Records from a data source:
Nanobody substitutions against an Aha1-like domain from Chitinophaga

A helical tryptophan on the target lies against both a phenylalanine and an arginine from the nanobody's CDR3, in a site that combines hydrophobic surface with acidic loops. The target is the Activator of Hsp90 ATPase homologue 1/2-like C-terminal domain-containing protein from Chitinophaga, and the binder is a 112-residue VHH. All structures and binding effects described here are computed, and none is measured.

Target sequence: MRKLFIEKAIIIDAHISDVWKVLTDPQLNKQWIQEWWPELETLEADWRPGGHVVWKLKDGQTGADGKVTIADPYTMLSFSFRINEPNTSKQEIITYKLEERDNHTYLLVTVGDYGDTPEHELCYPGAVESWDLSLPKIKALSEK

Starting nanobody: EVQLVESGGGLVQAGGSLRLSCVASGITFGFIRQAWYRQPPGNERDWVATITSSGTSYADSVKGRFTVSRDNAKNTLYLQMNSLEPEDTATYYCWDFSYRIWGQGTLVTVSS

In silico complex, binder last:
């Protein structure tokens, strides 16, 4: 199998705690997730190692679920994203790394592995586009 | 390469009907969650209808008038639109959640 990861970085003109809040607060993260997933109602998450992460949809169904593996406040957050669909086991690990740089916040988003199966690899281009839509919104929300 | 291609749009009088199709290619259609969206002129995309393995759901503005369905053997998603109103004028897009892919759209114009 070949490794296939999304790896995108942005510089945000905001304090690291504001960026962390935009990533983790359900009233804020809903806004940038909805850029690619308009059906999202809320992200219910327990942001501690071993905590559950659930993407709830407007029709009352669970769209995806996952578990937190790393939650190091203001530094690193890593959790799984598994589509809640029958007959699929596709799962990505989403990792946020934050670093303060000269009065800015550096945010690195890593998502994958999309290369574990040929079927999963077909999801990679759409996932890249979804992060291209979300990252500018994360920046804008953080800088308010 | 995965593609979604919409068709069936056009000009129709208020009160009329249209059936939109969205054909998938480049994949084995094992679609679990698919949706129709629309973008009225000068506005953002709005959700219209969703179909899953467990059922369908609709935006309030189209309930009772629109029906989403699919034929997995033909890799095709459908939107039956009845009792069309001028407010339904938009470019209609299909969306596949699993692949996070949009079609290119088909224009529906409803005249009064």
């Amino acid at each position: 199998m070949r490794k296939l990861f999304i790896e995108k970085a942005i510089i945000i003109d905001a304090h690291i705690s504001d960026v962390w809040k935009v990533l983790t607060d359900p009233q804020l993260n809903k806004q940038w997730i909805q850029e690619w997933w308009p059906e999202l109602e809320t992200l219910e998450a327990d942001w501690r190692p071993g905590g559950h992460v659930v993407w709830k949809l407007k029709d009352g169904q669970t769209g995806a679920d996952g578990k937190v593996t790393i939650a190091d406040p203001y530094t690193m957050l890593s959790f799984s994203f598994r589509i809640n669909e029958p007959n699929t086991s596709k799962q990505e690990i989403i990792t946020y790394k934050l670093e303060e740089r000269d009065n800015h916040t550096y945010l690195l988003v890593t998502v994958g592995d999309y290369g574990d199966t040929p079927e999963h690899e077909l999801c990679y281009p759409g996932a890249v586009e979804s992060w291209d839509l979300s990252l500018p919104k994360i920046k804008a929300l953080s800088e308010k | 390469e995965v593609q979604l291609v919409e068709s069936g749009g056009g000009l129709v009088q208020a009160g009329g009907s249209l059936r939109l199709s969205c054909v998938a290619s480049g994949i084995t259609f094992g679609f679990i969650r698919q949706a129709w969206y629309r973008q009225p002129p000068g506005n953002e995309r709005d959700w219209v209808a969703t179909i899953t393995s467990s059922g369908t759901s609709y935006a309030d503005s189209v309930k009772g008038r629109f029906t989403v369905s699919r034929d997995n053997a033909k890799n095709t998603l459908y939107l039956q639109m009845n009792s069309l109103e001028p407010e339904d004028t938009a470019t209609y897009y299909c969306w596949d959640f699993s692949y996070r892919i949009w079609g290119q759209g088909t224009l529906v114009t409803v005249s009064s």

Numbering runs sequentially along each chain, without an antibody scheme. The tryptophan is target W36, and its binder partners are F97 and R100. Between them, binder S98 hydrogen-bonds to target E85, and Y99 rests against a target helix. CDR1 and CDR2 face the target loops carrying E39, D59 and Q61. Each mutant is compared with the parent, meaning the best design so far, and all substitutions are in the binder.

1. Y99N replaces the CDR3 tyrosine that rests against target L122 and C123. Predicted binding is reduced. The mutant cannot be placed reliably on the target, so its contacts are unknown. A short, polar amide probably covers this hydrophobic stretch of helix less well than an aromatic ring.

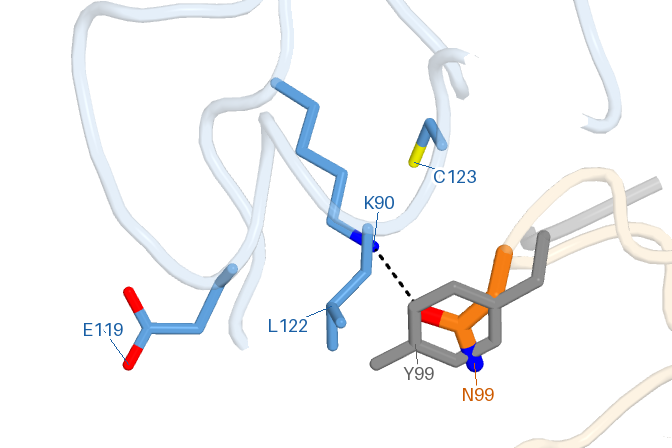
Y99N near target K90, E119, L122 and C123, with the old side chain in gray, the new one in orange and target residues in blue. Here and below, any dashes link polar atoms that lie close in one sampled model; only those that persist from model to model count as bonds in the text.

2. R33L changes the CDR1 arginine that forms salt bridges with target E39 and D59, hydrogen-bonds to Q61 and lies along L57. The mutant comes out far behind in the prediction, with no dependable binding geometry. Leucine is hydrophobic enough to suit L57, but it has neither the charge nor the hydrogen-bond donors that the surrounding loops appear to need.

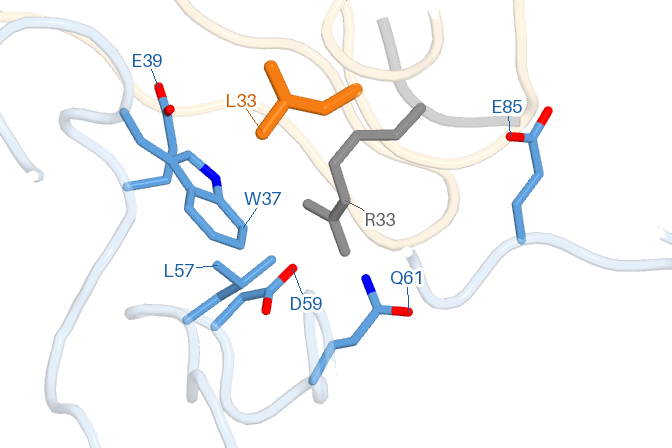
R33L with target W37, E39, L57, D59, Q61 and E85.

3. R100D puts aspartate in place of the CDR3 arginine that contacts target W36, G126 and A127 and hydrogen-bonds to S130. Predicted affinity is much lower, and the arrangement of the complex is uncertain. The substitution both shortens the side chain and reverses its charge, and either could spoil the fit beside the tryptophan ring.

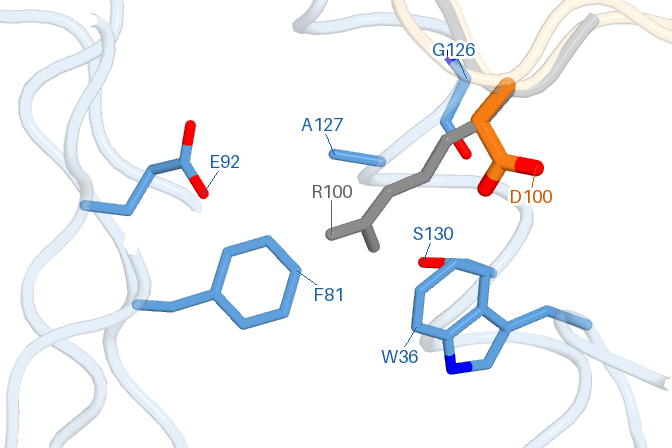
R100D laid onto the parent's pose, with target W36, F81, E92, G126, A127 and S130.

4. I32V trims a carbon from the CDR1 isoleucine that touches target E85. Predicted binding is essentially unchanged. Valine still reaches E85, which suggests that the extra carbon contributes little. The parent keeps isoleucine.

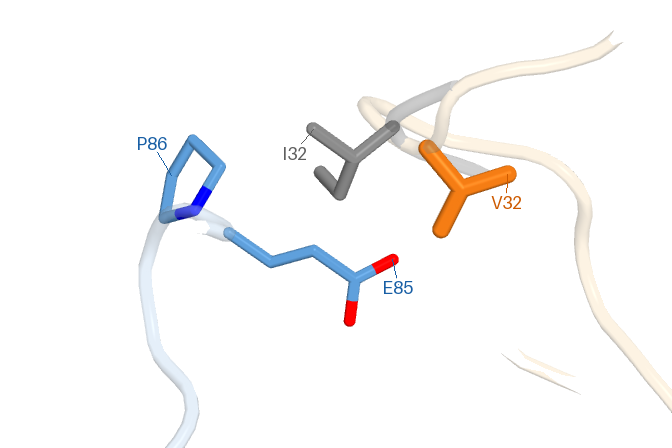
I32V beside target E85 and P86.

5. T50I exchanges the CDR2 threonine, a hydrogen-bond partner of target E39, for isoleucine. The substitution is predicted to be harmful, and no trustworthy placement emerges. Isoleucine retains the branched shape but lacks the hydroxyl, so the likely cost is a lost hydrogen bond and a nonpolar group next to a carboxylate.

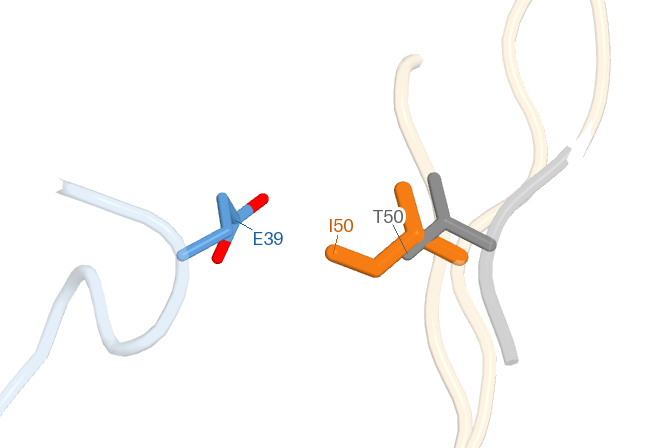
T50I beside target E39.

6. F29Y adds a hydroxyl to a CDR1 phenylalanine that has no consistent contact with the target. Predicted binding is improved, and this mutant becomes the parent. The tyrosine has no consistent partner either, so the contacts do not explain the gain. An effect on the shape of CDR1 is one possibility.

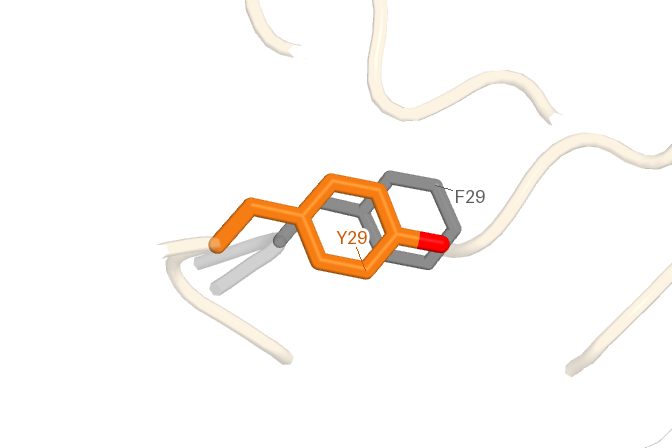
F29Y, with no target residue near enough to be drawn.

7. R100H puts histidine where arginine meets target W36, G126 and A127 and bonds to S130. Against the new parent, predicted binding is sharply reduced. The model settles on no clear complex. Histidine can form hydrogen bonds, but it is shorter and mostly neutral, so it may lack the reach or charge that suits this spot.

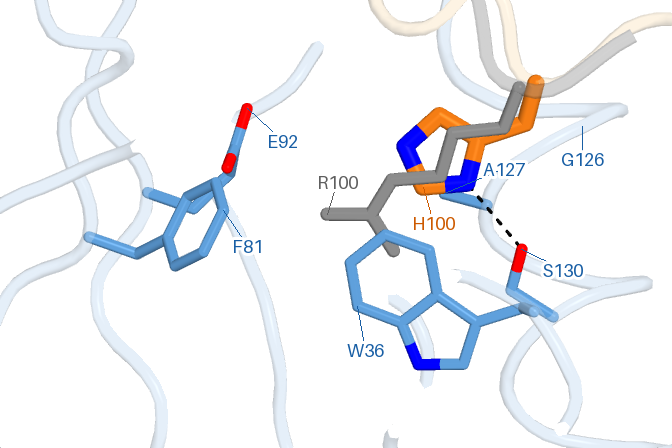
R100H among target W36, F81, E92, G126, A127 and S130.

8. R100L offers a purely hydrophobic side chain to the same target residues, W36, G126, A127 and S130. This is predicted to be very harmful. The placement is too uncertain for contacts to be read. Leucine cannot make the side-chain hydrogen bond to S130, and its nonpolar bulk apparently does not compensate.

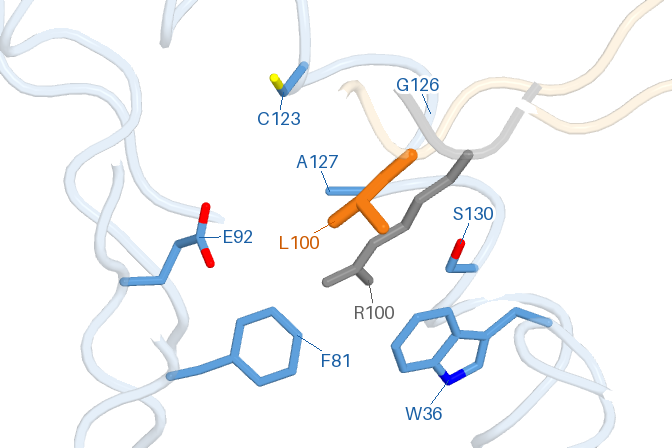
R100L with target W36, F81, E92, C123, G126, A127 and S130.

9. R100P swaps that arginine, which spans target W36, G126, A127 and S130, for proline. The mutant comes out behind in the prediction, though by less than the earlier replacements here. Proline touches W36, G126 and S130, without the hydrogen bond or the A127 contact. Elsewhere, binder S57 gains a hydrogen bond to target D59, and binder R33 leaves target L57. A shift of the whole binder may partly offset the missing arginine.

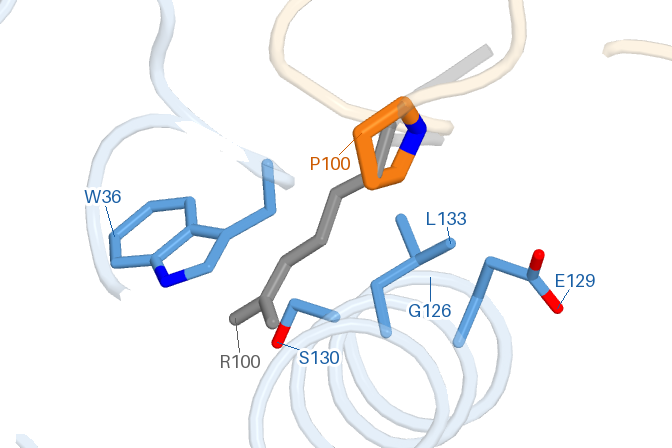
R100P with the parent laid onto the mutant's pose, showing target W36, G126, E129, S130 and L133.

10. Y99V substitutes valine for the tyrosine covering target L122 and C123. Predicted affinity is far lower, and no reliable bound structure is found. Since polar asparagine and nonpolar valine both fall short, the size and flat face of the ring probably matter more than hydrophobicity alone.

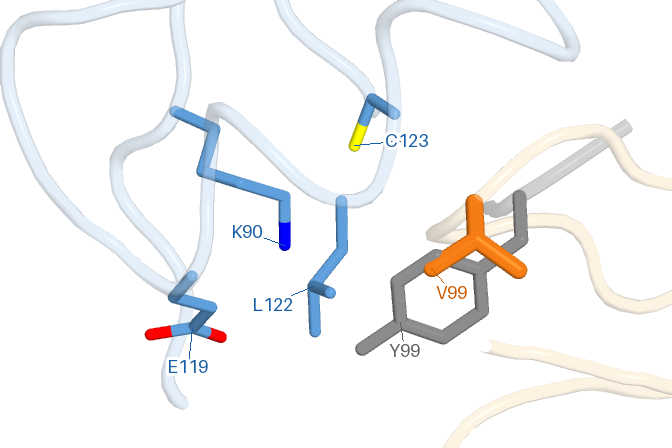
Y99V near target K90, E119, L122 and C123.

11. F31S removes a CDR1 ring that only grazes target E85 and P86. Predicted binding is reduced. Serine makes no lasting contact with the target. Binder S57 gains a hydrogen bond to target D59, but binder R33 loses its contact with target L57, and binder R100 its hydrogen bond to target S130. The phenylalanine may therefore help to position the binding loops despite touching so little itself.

Goal of the exercise: Quote word for word only the lines above from the one containing "F29Y, with no" through the one containing "R100H among target". Pictures stay out of your copy.

Reply to the task:
F29Y, with no target residue near enough to be drawn.

7. R100H puts histidine where arginine meets target W36, G126 and A127 and bonds to S130. Against the new parent, predicted binding is sharply reduced. The model settles on no clear complex. Histidine can form hydrogen bonds, but it is shorter and mostly neutral, so it may lack the reach or charge that suits this spot.

R100H among target W36, F81, E92, G126, A127 and S130.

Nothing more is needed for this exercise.